Nevertheless, the critical constitutional issue is one of due process and institutional competence. The PIA is an Act of the National Assembly enacted pursuant to Section 4 of the Constitution, and it enjoys the presumption of constitutionality until set aside or amended through recognised constitutional channels. Although Section 1(3) provides that any law inconsistent with the Constitution is void to the extent of the inconsistency, that determination is not self-executing; it falls within the exclusive province of the judiciary under Section 6. Similarly, any correction of perceived fiscal distortions within the PIA framework must proceed through legislative amendment by the National Assembly. The President's authority under Section 5(1) is confined to the execution and maintenance of existing laws; it does not extend to suspending, varying, or rendering inoperative provisions deliberately enacted by the legislature.

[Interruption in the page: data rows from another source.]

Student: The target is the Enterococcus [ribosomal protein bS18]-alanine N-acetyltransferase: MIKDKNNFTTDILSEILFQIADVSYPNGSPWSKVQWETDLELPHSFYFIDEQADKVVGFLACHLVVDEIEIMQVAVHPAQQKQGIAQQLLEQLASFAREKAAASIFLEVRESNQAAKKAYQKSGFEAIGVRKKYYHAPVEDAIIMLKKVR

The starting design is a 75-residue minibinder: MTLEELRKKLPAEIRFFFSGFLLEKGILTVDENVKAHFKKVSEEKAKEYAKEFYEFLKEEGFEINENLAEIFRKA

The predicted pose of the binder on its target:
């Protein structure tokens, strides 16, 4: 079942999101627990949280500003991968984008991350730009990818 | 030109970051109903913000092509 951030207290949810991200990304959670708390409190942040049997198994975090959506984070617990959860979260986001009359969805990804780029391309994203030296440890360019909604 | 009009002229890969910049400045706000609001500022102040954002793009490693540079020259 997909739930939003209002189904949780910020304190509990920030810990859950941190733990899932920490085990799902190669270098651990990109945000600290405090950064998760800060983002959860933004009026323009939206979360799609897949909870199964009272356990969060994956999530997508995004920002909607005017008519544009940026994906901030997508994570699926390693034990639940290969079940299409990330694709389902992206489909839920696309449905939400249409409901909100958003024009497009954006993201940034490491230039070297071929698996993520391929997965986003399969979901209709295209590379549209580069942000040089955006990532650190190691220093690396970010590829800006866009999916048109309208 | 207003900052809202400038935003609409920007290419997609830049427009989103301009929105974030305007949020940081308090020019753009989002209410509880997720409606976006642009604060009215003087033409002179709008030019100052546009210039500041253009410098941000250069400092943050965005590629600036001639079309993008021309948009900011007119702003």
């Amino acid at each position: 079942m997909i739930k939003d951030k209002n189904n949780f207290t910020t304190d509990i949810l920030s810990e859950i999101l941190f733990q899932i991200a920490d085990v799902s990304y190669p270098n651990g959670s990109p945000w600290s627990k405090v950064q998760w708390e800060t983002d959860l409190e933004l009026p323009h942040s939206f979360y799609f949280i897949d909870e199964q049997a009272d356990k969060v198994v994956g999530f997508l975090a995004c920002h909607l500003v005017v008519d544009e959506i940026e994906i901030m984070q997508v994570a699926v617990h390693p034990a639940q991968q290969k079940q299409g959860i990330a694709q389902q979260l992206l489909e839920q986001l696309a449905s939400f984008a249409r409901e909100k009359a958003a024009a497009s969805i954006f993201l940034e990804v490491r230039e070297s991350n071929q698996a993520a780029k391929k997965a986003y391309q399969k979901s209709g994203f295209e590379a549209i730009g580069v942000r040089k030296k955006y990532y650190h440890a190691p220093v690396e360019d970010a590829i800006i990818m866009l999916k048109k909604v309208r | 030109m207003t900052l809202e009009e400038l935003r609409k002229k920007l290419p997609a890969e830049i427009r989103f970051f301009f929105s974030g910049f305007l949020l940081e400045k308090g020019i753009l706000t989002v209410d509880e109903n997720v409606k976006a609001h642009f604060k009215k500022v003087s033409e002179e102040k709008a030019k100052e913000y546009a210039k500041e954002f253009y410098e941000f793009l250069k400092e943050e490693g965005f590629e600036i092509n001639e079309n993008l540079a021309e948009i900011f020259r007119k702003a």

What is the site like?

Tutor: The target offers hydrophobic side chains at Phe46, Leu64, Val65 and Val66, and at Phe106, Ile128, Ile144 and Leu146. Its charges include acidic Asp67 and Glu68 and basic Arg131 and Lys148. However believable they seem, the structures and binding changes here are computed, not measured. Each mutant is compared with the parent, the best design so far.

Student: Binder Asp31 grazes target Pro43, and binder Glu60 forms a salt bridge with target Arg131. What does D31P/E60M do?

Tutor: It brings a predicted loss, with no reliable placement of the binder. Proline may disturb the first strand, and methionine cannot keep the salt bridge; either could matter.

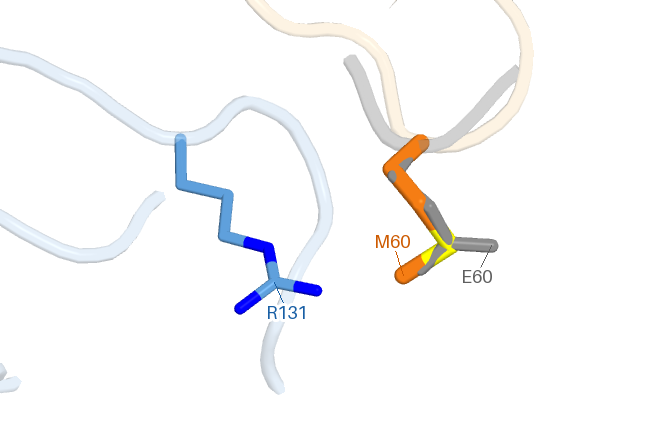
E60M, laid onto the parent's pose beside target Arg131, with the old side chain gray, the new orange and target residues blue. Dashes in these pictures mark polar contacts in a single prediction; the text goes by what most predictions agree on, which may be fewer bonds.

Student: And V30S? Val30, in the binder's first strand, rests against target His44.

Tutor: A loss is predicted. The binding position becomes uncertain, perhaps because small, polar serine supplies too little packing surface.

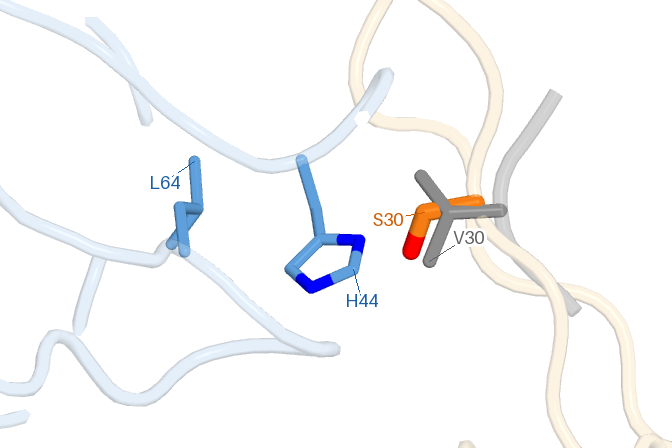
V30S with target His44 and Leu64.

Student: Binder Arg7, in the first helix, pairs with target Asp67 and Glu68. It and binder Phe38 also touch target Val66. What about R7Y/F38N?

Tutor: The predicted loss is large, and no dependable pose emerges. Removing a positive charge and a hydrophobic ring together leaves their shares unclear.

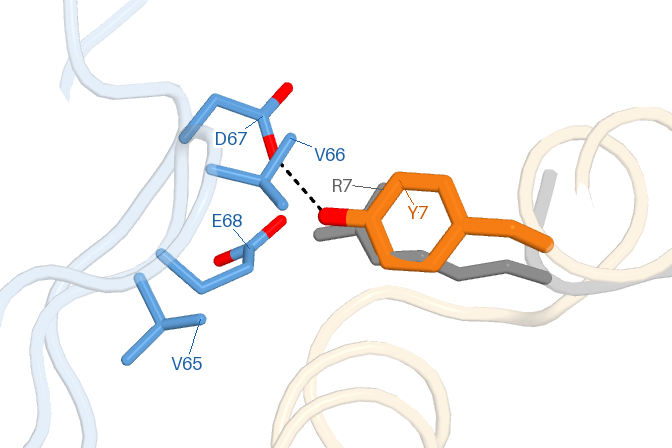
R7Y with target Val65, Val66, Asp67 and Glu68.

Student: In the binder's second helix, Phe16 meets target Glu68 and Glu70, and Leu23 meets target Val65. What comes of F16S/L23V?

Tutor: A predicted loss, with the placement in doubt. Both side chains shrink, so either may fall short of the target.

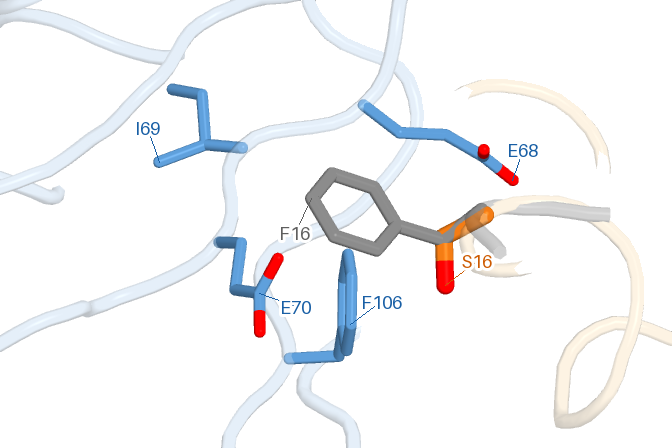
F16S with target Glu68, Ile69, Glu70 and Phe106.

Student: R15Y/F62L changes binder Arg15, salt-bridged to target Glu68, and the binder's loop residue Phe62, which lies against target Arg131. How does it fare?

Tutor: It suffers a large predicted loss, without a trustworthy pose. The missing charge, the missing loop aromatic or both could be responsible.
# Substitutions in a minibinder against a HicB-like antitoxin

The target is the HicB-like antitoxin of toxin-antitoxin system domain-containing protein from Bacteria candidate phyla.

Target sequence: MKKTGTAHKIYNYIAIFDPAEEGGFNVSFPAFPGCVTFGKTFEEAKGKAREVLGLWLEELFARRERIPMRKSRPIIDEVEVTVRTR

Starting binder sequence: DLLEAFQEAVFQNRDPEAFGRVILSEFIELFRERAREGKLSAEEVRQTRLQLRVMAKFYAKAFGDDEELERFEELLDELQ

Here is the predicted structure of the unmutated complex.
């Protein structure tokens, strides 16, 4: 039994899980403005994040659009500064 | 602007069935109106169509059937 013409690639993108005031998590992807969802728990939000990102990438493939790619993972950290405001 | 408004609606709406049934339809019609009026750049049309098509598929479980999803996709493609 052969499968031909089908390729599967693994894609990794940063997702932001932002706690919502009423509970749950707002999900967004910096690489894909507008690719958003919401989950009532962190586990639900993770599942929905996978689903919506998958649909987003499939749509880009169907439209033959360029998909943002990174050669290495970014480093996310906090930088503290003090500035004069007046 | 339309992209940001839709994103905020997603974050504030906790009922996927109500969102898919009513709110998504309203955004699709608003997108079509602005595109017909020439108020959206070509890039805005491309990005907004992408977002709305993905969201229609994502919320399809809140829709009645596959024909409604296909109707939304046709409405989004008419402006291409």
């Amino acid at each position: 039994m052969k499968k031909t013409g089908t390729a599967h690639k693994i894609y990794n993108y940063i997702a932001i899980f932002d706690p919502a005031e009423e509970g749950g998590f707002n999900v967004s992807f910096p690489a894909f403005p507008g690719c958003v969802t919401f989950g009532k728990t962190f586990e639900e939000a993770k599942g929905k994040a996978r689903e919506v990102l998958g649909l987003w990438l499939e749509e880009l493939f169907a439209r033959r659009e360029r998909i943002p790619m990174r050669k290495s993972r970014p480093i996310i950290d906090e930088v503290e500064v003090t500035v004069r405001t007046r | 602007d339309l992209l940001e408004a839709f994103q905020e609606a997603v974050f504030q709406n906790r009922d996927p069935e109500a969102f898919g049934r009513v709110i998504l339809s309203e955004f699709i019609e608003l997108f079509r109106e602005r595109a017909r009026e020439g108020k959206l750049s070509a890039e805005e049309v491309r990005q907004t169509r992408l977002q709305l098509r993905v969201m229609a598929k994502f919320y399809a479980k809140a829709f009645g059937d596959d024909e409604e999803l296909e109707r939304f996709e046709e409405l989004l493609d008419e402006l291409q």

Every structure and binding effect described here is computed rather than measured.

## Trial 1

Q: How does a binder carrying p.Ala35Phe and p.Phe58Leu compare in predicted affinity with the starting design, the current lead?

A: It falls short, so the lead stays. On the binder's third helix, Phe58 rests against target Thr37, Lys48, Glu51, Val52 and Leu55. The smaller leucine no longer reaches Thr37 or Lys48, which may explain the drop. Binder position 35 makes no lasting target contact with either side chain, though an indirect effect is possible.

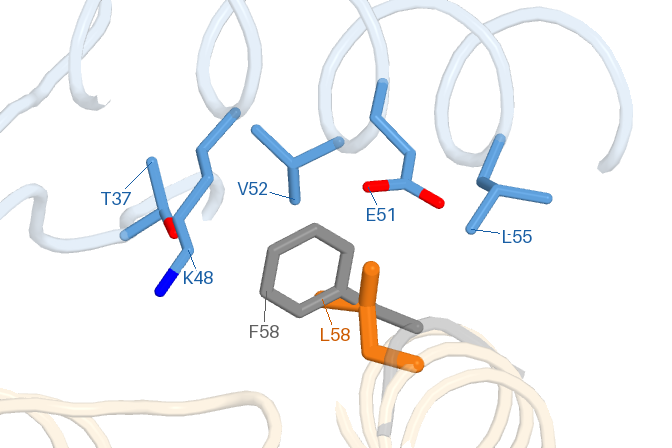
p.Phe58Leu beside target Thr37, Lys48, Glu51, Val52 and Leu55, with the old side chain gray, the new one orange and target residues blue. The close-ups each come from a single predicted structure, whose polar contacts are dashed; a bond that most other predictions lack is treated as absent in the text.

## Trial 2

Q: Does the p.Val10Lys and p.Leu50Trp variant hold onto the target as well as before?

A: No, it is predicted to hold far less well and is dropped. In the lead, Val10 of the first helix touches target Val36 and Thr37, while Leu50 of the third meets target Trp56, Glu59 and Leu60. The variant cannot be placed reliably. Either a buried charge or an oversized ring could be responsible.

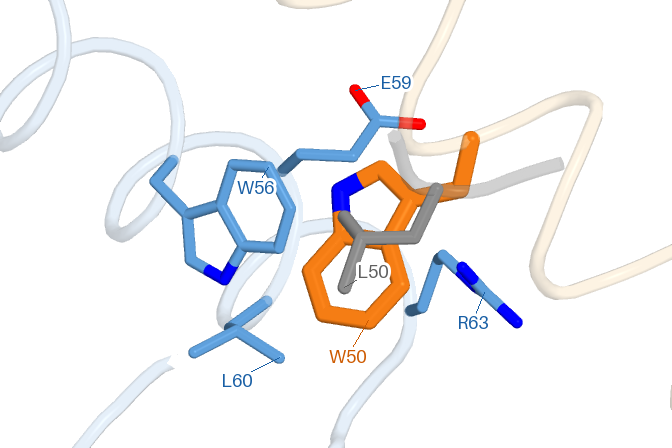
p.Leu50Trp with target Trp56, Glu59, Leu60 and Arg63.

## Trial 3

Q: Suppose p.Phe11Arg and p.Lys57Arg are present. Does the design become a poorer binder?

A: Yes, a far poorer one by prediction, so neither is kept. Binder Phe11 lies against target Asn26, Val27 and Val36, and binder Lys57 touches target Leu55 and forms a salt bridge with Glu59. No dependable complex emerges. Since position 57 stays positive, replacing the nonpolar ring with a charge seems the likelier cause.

In this instance, given that the Executive Order suspends and redirects fiscal mechanisms expressly created under the PIA—particularly the statutory retentions and designated funds—it goes beyond mere administrative enforcement and enters the terrain of substantive statutory modification. Where an executive directive effectively displaces legislatively prescribed revenue structures without prior judicial invalidation or parliamentary amendment, it risks upsetting the constitutional balance. However, compelling the fiscal justification—especially against the backdrop of diminished net inflows to the Federation Account—the appropriate constitutional pathway would have been either legislative reform of the PIA or a judicial pronouncement on its validity. In the absence of either, the Order raises serious separation of powers concerns for bypassing the processes specifically reserved for the legislature and the courts.